═════ DATA EXCERPTS

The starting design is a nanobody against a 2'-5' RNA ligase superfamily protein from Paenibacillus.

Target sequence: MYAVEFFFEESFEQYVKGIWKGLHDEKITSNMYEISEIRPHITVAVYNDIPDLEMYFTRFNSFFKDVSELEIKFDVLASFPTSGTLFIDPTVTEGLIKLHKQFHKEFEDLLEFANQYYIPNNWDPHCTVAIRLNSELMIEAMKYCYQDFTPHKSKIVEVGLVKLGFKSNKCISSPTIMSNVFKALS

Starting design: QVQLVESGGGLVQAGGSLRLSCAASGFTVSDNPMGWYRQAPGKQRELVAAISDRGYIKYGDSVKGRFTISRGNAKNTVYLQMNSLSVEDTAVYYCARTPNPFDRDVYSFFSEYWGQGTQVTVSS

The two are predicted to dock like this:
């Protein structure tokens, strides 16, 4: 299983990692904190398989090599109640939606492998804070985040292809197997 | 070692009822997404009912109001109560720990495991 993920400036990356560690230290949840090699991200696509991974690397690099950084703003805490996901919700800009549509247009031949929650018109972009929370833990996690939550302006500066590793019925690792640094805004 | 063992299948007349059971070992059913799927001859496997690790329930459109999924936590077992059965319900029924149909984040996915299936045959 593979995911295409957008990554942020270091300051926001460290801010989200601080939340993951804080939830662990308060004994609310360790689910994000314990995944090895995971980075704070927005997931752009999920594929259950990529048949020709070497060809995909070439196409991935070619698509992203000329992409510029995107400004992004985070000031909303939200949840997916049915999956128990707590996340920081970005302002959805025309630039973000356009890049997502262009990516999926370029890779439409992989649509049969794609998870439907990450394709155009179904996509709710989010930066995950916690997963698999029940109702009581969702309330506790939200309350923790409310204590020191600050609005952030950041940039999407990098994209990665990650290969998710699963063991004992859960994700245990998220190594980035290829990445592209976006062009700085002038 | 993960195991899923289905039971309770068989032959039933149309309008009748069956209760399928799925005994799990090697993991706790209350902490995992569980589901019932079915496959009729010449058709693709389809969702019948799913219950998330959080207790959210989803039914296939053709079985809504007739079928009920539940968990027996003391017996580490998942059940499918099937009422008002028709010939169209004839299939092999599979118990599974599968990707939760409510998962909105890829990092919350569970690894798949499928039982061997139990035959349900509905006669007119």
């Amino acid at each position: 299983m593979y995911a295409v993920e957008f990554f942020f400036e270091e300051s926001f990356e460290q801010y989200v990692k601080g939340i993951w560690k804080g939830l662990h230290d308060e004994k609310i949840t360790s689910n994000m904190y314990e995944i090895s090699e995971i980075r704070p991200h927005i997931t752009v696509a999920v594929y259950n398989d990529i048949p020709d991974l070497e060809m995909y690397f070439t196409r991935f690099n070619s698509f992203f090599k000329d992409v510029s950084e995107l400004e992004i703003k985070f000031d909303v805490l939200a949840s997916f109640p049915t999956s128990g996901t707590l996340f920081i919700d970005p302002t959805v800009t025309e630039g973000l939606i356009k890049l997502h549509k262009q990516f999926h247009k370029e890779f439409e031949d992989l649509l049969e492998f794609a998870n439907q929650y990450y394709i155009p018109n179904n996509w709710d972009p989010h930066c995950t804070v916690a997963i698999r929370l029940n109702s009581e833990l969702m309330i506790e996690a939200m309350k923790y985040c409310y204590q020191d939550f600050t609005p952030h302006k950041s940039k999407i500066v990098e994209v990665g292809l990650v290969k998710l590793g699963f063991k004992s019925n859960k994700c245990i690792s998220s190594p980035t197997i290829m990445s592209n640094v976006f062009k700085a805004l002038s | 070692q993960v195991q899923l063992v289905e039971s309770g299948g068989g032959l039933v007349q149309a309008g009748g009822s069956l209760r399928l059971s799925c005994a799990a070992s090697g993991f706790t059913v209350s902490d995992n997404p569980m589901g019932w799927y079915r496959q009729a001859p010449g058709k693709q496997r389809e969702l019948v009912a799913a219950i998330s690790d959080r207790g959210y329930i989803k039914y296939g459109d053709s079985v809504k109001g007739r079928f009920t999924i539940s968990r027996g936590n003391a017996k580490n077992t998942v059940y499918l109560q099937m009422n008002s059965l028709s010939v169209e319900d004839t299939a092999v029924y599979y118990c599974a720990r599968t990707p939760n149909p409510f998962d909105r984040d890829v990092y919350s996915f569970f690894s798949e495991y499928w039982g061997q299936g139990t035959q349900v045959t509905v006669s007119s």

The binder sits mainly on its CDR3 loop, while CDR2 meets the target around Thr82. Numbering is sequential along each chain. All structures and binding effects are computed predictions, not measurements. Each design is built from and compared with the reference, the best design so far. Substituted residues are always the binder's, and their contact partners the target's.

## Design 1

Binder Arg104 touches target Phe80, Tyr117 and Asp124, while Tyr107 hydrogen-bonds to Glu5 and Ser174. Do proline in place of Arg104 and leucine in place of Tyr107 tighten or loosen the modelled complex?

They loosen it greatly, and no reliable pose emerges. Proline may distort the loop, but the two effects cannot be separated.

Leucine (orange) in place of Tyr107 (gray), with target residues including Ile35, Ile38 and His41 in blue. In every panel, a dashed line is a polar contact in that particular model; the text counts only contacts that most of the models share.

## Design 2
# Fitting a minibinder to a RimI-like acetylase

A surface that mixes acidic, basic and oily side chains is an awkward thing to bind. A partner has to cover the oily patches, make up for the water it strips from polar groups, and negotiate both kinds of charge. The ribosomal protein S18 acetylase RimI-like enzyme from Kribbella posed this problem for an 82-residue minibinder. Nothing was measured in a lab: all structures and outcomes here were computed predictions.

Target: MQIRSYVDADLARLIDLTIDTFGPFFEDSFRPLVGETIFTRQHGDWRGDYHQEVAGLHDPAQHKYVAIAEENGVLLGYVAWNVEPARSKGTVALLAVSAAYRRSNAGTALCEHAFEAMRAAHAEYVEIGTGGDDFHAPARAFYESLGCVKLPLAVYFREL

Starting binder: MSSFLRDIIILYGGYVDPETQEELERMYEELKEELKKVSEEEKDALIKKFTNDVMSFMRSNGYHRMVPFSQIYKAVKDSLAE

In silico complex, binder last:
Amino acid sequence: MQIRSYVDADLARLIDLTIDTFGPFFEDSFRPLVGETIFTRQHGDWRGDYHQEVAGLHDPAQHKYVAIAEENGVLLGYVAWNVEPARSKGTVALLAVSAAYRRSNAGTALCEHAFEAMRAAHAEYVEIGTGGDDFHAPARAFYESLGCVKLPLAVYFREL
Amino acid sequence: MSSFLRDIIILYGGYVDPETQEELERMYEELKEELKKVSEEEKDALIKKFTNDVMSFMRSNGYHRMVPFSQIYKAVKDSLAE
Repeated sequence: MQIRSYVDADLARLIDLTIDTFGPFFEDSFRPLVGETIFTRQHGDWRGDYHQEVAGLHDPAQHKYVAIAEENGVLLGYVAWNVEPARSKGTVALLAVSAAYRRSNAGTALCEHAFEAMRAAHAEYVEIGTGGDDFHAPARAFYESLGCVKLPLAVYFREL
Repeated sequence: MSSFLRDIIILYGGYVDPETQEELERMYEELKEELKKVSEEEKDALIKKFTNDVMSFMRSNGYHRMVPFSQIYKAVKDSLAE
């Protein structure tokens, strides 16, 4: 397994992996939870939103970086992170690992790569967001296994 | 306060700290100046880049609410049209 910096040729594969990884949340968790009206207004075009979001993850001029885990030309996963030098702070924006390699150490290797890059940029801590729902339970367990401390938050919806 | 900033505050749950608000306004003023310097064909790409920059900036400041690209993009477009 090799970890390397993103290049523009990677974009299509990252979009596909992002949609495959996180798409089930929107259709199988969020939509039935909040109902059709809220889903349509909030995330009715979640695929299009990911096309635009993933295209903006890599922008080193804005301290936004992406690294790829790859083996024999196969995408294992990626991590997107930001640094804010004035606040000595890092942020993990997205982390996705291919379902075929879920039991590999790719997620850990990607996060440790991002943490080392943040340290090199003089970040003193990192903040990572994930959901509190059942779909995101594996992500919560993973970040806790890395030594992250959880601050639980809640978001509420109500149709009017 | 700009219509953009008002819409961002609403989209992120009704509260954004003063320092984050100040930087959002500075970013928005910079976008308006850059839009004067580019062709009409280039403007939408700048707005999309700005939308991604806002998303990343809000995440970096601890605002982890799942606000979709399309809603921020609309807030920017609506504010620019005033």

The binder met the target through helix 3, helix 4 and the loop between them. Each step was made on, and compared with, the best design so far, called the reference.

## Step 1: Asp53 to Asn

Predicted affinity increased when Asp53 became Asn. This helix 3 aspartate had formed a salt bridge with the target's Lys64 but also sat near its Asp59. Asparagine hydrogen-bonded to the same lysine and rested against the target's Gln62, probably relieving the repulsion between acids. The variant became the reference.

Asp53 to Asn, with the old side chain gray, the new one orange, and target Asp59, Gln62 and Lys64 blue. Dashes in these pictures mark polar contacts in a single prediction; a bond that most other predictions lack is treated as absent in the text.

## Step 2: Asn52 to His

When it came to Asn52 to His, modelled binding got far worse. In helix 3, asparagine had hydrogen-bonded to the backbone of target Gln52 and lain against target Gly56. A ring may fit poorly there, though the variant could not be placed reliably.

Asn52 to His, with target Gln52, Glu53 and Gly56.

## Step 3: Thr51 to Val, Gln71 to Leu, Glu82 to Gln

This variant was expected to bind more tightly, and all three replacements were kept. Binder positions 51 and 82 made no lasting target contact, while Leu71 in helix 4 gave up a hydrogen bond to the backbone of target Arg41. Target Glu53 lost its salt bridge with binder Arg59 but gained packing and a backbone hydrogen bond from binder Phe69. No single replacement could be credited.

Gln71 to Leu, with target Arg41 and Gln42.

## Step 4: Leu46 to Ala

══════════

◆ **WHAT YOU WILL DO**: Only the lines holding "Repeated" are wanted, so copy each of them from the material.

◆ **TASK RESPONSE**:
Repeated sequence: MQIRSYVDADLARLIDLTIDTFGPFFEDSFRPLVGETIFTRQHGDWRGDYHQEVAGLHDPAQHKYVAIAEENGVLLGYVAWNVEPARSKGTVALLAVSAAYRRSNAGTALCEHAFEAMRAAHAEYVEIGTGGDDFHAPARAFYESLGCVKLPLAVYFREL
Repeated sequence: MSSFLRDIIILYGGYVDPETQEELERMYEELKEELKKVSEEEKDALIKKFTNDVMSFMRSNGYHRMVPFSQIYKAVKDSLAE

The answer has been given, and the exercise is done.